The scholar doesn't say, "The Samaritan." He says, "The one who treated him with mercy." This is probably more deliberate on the narrator's part (Luke) to further distance the traditional concept of "chosen people" from the concepts of righteousness and unrighteousness.
It also allows for a beautifully simple and powerful answer from Christ: "Go and do likewise." It's a direct answer that leaves no room for refute or debate.
This is incredibly timely for us here in America and around the world where tragedies seem to draw lines between groups and races across the country and the world. All you have to do is look at Facebook, Twitter, or watch the news to see that everyone has an opinion on the issues that plague our society. Most of them are no more than canned catchphrases that people can put on bumper stickers or on banners to catch others' attention. They tend to lean entirely one way or entirely the other.
The words of this Gospel passage are a reminder to stop looking at ourselves as belonging to one camp or the other. We are not different races. We are the human race. We are not children of the light or dark. We are children of God. And while that may sound just as shallow as some of the views we scroll past every day, if we really take the time to let those ideas sink in, we can start the process of divorcing ourselves from the labels we've placed on each other and start seeing Christ within one another.
It's also important not to undermine the tragic loss of life. A man who falls victim to robbers loses his money and possessions. But money can be earned or given. Possessions can be bought or bestowed. Life is not refundable. Life is precious and fleeting, and the wasting of it is not only a disgrace to the gift that God bestows on us, but a crime against everything that was possible for the life that was taken.

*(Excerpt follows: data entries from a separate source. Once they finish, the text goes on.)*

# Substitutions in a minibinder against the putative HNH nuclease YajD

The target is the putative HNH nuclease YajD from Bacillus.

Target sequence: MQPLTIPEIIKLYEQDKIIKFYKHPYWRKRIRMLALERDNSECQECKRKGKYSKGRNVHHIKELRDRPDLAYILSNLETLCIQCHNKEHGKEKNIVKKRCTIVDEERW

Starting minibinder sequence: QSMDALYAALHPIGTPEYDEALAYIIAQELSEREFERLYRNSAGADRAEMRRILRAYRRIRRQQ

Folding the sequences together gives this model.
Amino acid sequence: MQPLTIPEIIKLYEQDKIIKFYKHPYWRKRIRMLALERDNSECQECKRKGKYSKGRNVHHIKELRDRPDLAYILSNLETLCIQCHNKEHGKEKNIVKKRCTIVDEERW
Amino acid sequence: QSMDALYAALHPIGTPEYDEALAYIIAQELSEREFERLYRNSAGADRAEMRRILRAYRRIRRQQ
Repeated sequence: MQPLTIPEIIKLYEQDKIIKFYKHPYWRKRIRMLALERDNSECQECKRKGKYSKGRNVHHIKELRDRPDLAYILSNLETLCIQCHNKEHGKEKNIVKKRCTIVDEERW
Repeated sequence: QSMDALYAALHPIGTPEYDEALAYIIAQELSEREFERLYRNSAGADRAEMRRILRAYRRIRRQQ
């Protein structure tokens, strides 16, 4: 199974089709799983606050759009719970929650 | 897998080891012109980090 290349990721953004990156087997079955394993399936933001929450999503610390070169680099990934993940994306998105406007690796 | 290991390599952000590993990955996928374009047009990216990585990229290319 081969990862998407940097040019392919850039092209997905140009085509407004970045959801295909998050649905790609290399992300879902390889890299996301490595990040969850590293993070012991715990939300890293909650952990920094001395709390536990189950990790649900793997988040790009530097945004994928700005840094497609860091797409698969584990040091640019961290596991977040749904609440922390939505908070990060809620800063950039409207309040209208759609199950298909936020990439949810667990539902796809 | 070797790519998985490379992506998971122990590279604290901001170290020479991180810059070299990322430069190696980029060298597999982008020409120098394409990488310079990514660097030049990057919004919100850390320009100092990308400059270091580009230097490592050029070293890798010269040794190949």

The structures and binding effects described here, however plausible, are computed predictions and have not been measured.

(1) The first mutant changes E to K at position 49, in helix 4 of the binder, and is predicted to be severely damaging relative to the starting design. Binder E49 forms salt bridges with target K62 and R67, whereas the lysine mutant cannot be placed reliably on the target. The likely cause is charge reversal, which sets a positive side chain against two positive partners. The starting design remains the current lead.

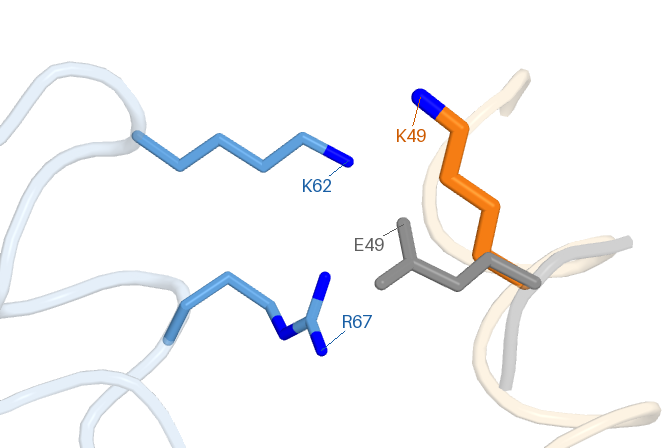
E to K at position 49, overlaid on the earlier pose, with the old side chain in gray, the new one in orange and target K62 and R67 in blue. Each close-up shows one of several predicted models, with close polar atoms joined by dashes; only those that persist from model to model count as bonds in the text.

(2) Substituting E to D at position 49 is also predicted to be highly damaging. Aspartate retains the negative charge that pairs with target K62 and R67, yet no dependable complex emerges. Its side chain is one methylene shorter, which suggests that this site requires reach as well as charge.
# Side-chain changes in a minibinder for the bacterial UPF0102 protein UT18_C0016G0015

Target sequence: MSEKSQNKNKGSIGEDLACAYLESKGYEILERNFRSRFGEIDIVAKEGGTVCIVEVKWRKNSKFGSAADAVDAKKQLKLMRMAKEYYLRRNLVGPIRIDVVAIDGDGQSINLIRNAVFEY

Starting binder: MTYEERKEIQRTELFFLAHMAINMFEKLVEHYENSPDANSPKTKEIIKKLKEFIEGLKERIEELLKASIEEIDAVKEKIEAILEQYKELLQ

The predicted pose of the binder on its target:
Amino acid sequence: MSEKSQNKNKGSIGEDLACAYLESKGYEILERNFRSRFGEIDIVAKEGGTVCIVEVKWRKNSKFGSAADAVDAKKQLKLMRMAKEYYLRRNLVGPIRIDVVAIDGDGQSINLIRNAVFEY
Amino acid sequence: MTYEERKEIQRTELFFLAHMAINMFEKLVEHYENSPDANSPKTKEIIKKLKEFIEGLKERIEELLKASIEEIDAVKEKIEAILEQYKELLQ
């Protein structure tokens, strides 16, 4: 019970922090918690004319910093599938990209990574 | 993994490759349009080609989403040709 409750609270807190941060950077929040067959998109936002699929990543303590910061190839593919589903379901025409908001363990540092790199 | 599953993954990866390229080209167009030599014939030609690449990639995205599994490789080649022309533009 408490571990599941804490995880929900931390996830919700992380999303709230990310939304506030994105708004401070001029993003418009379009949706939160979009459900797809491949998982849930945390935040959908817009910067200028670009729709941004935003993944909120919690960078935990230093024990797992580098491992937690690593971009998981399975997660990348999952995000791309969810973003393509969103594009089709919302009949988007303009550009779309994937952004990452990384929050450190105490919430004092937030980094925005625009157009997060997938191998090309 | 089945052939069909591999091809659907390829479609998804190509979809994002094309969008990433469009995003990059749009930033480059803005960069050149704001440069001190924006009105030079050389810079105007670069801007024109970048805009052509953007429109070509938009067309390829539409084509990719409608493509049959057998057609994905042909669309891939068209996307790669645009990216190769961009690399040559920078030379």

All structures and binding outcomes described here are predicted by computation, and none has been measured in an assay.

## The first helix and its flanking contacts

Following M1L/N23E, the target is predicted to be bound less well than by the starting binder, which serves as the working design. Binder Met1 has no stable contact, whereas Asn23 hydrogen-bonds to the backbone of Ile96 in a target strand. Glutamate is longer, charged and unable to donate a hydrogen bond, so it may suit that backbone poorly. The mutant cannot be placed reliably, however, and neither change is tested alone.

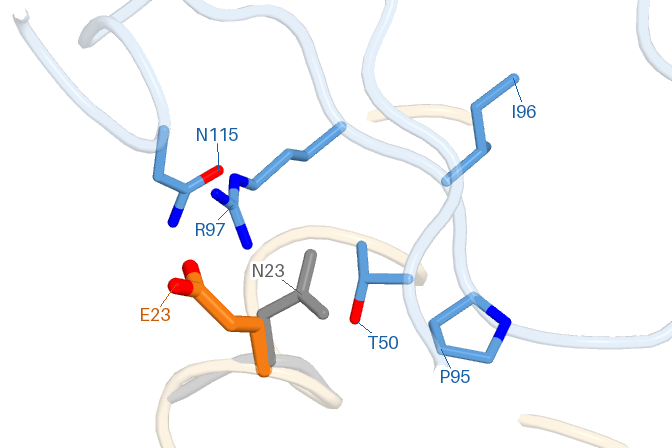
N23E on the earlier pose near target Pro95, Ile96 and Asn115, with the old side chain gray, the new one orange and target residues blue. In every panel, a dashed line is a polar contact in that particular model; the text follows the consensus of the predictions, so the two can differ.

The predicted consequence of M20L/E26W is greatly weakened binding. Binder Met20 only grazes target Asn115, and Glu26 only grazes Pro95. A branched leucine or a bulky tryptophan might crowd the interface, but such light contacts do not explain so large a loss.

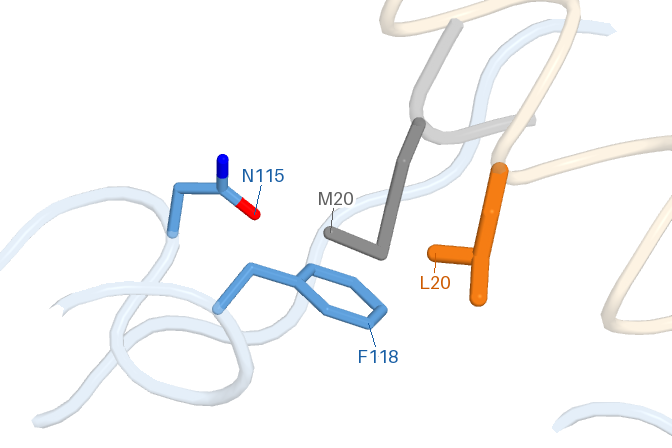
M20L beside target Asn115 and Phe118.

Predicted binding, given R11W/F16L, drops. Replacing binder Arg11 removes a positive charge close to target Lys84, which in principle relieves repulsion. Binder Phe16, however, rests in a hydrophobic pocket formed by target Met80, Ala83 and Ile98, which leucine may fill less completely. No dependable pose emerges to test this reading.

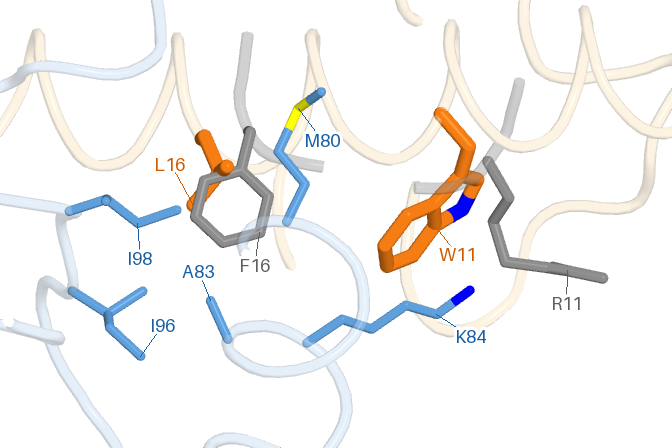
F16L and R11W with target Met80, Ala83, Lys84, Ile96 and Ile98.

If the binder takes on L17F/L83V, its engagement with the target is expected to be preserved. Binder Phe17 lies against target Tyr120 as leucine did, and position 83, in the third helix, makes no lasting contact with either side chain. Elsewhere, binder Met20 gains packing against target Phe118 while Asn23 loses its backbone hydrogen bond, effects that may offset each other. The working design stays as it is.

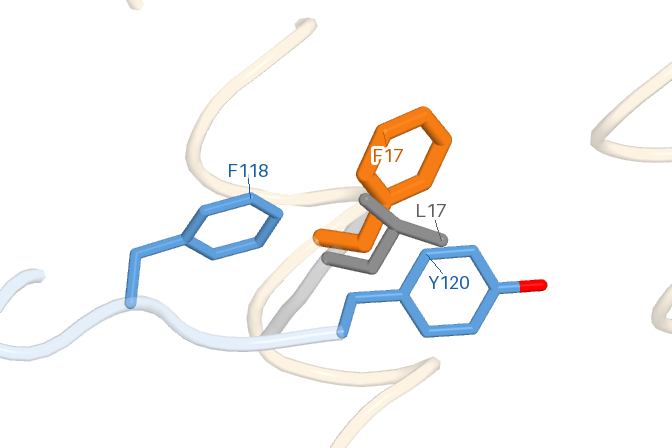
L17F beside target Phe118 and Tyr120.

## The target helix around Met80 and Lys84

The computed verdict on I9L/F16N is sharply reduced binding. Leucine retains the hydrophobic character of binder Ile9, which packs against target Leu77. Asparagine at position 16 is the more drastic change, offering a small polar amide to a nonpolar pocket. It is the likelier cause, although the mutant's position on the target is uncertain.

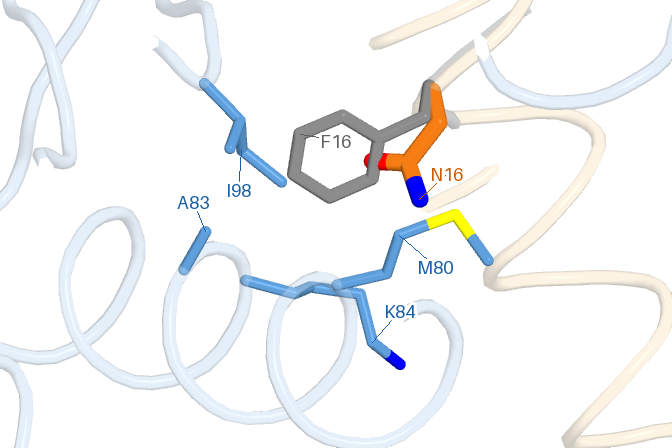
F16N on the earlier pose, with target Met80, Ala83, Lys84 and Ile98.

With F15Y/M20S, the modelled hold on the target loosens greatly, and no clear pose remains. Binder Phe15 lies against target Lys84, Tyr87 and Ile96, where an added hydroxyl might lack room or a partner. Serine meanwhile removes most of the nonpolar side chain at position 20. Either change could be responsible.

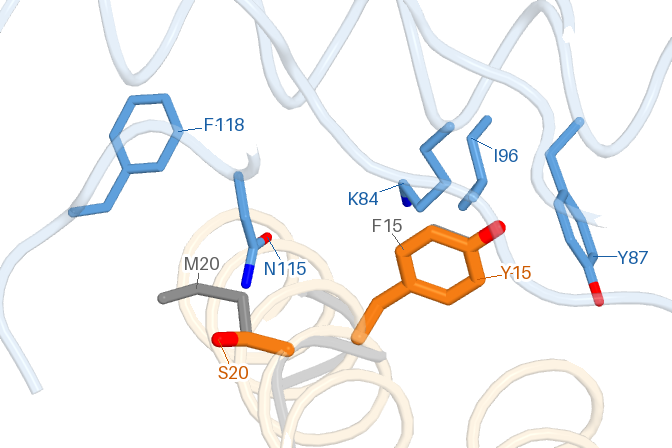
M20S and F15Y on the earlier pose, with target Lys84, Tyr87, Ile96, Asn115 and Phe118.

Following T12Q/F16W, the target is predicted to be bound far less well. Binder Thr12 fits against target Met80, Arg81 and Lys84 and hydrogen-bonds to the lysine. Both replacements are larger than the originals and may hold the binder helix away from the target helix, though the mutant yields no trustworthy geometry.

Think of someone you know or someone you've met. Perhaps it's someone you've harbored a prejudice against, even if you don't know why. Maybe it's because you labeled them--whether consciously or subconsciously--as something that triggers a negative connotation in your mind.
Now replace that label with "Christ":
The person is not "one of them." They are Christ.
A popular song by Joan Osborne once asked, "What if God was one of us?"
Maybe we should stop asking that and instead remind ourselves that God is all of us.
The story of the Good Samaritan teaches us that every one of us has the capacity for good; the capacity for mercy.
The story of Jesus and the scholar teaches us that the mercy we are capable of is for everyone, not just those we've labeled as "worthy."